▸ Data in this exercise:
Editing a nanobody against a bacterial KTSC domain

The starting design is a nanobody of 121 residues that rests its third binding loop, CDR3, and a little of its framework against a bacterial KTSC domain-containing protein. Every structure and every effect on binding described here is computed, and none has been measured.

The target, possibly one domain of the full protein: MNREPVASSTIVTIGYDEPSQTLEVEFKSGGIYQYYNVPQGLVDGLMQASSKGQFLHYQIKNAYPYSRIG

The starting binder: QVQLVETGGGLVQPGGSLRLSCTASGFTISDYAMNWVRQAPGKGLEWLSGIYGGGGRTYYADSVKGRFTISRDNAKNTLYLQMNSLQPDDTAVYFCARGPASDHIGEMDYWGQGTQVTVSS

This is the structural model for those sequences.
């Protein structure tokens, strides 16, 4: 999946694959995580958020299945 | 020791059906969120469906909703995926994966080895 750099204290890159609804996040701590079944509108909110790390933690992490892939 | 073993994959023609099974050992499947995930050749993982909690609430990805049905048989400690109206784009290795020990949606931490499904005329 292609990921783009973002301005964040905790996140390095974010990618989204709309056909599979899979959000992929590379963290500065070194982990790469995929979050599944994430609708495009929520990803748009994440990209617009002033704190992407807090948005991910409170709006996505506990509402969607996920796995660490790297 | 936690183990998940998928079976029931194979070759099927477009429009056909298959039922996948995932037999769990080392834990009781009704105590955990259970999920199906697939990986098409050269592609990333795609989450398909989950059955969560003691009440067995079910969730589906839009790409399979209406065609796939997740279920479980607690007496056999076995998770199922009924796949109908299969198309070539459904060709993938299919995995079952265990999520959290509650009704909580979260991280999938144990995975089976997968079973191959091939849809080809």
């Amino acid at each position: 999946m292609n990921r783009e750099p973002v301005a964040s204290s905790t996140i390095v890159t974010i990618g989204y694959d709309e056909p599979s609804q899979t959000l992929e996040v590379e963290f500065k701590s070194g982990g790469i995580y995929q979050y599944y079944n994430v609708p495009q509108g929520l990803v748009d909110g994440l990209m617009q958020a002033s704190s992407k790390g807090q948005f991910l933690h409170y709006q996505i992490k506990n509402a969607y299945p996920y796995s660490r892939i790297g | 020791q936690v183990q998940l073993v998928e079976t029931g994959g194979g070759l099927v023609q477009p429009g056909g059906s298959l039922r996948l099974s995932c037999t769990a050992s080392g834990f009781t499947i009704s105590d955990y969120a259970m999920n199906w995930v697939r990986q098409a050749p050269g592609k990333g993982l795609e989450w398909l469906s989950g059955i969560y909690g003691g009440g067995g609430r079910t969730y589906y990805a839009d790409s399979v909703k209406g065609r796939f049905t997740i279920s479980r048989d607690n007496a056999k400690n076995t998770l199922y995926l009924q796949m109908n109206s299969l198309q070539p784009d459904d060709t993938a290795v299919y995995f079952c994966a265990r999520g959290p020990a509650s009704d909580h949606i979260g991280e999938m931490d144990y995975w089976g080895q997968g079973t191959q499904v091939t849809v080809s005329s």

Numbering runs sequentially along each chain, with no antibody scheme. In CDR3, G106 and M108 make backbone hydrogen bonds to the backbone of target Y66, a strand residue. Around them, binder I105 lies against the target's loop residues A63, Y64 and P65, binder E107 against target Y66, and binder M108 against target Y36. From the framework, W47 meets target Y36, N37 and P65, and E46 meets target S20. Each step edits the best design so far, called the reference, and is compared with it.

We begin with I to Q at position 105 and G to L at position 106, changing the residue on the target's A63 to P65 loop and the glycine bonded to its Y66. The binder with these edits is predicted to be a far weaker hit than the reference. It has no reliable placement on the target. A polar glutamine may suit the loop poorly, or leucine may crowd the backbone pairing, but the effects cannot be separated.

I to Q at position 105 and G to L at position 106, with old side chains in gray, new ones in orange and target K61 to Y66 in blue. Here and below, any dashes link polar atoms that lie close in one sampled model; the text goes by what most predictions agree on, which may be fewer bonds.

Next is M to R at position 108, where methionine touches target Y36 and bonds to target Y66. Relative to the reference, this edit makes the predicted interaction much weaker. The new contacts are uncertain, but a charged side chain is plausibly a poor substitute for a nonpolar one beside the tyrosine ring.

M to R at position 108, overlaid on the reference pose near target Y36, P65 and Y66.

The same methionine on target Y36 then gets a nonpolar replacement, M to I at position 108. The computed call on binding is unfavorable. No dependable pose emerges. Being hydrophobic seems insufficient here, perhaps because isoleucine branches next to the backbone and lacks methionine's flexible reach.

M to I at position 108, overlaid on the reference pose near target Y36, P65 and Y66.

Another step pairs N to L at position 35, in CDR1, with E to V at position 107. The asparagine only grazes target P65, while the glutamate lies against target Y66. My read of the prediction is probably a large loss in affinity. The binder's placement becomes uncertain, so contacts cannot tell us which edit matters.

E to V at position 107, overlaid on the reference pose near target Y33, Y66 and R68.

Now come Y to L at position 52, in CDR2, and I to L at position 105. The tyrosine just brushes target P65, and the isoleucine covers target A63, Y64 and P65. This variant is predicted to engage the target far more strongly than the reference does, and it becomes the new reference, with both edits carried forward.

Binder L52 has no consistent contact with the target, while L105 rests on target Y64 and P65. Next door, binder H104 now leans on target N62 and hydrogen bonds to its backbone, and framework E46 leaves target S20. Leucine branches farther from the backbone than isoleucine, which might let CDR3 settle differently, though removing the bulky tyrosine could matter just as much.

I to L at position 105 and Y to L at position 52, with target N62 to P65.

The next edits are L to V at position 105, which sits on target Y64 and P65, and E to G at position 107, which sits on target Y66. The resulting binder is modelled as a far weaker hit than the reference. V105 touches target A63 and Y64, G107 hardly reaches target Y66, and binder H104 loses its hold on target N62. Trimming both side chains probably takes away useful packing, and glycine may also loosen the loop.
---
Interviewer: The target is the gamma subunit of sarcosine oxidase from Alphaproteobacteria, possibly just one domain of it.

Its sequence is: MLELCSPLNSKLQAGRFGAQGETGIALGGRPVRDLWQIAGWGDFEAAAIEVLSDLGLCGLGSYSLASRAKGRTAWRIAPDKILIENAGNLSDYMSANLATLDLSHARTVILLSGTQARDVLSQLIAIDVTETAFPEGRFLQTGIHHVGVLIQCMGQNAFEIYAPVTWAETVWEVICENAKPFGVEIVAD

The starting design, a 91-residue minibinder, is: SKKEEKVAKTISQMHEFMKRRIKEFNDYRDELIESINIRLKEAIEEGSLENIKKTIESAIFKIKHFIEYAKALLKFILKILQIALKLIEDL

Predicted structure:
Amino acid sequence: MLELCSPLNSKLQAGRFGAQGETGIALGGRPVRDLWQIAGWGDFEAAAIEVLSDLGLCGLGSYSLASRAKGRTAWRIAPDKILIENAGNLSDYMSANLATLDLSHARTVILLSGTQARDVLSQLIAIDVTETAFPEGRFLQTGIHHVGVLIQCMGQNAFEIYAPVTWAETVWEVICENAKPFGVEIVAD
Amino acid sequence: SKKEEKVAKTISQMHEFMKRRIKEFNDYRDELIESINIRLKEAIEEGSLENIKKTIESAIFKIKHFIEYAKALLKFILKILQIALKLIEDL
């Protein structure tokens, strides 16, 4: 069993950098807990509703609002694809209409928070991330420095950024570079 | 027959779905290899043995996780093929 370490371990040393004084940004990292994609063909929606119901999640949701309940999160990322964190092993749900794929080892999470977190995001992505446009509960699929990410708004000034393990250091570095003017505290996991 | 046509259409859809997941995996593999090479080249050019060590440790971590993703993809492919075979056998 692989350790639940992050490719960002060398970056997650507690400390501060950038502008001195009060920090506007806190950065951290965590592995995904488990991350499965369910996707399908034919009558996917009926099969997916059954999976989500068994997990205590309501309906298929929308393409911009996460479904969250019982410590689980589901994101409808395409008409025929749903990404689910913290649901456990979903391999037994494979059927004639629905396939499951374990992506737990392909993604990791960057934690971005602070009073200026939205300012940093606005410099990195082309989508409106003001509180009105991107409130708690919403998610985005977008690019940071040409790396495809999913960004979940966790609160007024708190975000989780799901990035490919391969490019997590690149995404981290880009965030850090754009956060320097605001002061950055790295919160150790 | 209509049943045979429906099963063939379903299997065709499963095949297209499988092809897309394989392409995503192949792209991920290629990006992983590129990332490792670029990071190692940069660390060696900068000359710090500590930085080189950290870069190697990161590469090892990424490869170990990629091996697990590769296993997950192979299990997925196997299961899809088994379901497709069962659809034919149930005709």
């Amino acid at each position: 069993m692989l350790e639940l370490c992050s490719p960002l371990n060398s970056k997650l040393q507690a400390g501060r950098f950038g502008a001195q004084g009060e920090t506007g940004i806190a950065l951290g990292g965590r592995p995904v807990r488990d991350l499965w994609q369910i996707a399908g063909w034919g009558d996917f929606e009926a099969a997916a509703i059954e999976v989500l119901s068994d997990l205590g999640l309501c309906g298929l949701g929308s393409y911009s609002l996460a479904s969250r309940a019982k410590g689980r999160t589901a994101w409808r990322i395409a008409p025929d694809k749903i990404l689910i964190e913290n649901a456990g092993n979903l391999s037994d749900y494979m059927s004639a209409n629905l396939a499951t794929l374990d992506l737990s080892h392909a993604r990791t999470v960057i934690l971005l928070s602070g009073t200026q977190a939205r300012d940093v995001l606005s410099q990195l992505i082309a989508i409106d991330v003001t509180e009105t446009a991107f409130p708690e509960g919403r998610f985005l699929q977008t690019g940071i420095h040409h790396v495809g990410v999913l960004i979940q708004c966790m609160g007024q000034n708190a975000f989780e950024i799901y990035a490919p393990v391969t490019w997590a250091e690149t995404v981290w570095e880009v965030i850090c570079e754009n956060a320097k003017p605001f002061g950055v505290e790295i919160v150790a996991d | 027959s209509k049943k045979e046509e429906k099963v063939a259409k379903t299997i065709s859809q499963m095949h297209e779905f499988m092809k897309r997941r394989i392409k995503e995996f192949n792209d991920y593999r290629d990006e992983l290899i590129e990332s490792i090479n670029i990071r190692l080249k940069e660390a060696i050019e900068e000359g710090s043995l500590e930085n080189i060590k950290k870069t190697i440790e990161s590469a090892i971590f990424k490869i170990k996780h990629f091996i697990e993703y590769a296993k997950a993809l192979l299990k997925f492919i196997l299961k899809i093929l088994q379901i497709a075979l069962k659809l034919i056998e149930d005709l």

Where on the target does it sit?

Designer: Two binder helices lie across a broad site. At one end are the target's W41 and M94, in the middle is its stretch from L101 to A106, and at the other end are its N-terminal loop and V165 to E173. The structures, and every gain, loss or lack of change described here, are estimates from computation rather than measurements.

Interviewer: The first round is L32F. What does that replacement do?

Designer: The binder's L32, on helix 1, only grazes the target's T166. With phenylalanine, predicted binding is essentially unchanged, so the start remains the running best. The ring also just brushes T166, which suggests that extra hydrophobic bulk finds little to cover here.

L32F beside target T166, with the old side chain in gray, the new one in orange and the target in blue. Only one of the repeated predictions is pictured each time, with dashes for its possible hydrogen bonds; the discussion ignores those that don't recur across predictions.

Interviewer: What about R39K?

▸ Task description: Find the lines above with the word "nanobody". Copy them out.

▸ Task result:
Editing a nanobody against a bacterial KTSC domain
The starting design is a nanobody of 121 residues that rests its third binding loop, CDR3, and a little of its framework against a bacterial KTSC domain-containing protein. Every structure and every effect on binding described here is computed, and none has been measured.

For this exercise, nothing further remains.